JADE JACKSON and AUBRIE SELLERS Two solo Los Angeles-based rock composers decided to write together during the quarantine and emerged as a duo. His video set for SXSW, with a partially masked backing band, was his first public performance. They leaned towards electric rhythms of southern rock, shared modal harmonies and introduced a new waltz about a year without shows: “I want to go back to how it was before we had distance between us,” sang Jackson.

MILLENNIUM PARADE Live Nation Japan sent a concert-scale production to SXSW with the melancholy synth-pop group DAN, the cheerfully arrogant rapper Awich (surrounded by dancers) and the large-scale overhead of Millennium Parade, a great band led by Daiki Tsuneta with two drummers, many computers and keyboards and several leading singers, men and women. He returned to the hectic R&B of Earth, Wind & Fire, added sound weight from the past few days and occasional rap, and surrounded himself with a flurry of videos that transformed him into a future “Blade Runner” / anime scenario. In “2992”, between a blunt bass line and a vibrant orchestral arrangement, Ermhoi sang: “In this life we ​​live in, everyone feels confused” – confused, perhaps, but excited.
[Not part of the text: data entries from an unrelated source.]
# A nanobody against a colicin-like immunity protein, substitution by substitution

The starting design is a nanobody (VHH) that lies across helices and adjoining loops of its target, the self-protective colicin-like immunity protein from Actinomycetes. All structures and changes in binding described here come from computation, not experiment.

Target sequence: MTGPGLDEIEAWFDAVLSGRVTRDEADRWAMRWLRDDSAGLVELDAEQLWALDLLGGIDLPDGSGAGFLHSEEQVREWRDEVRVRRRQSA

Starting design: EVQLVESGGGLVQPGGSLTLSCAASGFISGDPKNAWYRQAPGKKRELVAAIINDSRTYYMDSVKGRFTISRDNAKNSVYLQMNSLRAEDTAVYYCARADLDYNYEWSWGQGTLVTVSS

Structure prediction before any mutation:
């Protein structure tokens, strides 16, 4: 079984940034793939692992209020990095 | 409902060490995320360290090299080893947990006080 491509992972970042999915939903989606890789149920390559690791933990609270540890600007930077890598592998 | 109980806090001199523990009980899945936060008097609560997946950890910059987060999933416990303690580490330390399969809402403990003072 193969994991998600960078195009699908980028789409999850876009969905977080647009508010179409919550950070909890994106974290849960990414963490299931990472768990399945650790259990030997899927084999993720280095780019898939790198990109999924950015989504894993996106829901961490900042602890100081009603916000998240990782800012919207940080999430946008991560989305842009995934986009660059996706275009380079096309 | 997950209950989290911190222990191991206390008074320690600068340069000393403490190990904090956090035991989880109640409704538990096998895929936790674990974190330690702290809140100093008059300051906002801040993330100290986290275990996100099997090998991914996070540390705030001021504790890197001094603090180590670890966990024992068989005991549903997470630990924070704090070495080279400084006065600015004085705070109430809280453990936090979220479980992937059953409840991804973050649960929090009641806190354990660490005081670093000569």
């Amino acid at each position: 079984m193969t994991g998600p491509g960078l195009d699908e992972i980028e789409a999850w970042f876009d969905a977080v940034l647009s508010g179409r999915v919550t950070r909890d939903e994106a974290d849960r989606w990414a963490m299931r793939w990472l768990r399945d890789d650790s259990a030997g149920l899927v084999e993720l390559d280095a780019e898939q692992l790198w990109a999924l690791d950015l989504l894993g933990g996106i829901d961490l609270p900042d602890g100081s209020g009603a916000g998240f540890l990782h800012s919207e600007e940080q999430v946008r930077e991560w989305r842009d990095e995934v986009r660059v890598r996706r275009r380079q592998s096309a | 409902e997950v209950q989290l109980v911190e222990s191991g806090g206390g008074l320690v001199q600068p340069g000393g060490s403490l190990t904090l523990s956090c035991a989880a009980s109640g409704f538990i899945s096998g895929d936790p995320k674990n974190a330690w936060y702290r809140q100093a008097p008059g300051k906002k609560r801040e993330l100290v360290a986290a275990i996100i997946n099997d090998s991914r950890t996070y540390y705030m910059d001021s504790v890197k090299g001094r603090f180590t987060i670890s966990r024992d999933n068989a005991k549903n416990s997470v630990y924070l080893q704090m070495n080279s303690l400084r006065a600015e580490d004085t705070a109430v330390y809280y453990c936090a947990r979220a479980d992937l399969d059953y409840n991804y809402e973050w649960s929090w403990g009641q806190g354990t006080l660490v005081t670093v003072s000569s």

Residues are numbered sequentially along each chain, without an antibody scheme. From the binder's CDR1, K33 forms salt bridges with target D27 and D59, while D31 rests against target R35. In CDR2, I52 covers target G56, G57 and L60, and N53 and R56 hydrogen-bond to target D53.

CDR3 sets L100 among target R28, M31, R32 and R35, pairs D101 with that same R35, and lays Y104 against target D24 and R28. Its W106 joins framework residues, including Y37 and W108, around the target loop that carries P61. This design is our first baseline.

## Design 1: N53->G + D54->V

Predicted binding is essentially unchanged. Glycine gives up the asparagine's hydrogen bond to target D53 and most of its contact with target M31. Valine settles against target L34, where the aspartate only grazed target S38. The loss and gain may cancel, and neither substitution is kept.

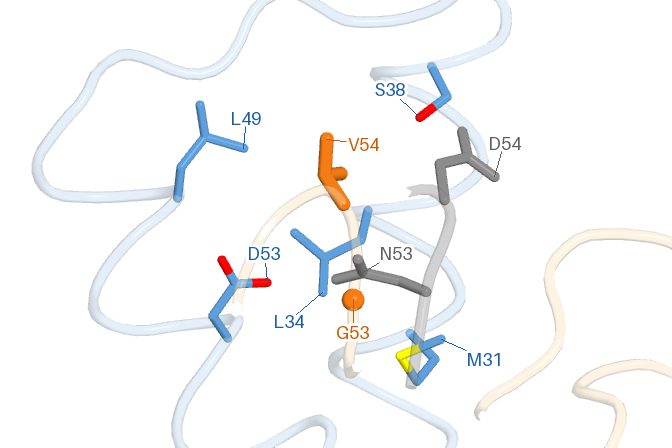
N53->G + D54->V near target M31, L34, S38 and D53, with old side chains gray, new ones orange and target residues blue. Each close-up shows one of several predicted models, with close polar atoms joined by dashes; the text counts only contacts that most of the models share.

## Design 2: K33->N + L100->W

HARU NEMURI Japanese composer Haru Nemuri started his set, which looked like a video of a shot, as if it were going to be smooth and transparent. She was alone in a room and was almost whispering in a chorus of female voices, with notes by Björk and Meredith Monk. But when she suddenly opened a door and ran up the stairs to a roof, hard rock guitars and a drum beat exploded, and her voice turned into a scream. Her next song was a shouted rap-rock called “BANG” and, after a breathless speech about wanting her song to “create something precious on this planet”, she was spinning and beating at high speed over a rampant beat and organ chords dense; the song title, and chorus, was “Riot”.

ONIPA Based in Sheffield, England, Onipa was inspired by music from across Africa. Onipa means “human” in Akan, a language from Ghana, and his music has roots in Ghana, Congo, Senegal, South Africa, Nigeria, Zimbabwe and Algeria, along with hints of the African diaspora. The lyrics were in English, while the grooves were mergers that put momentum first.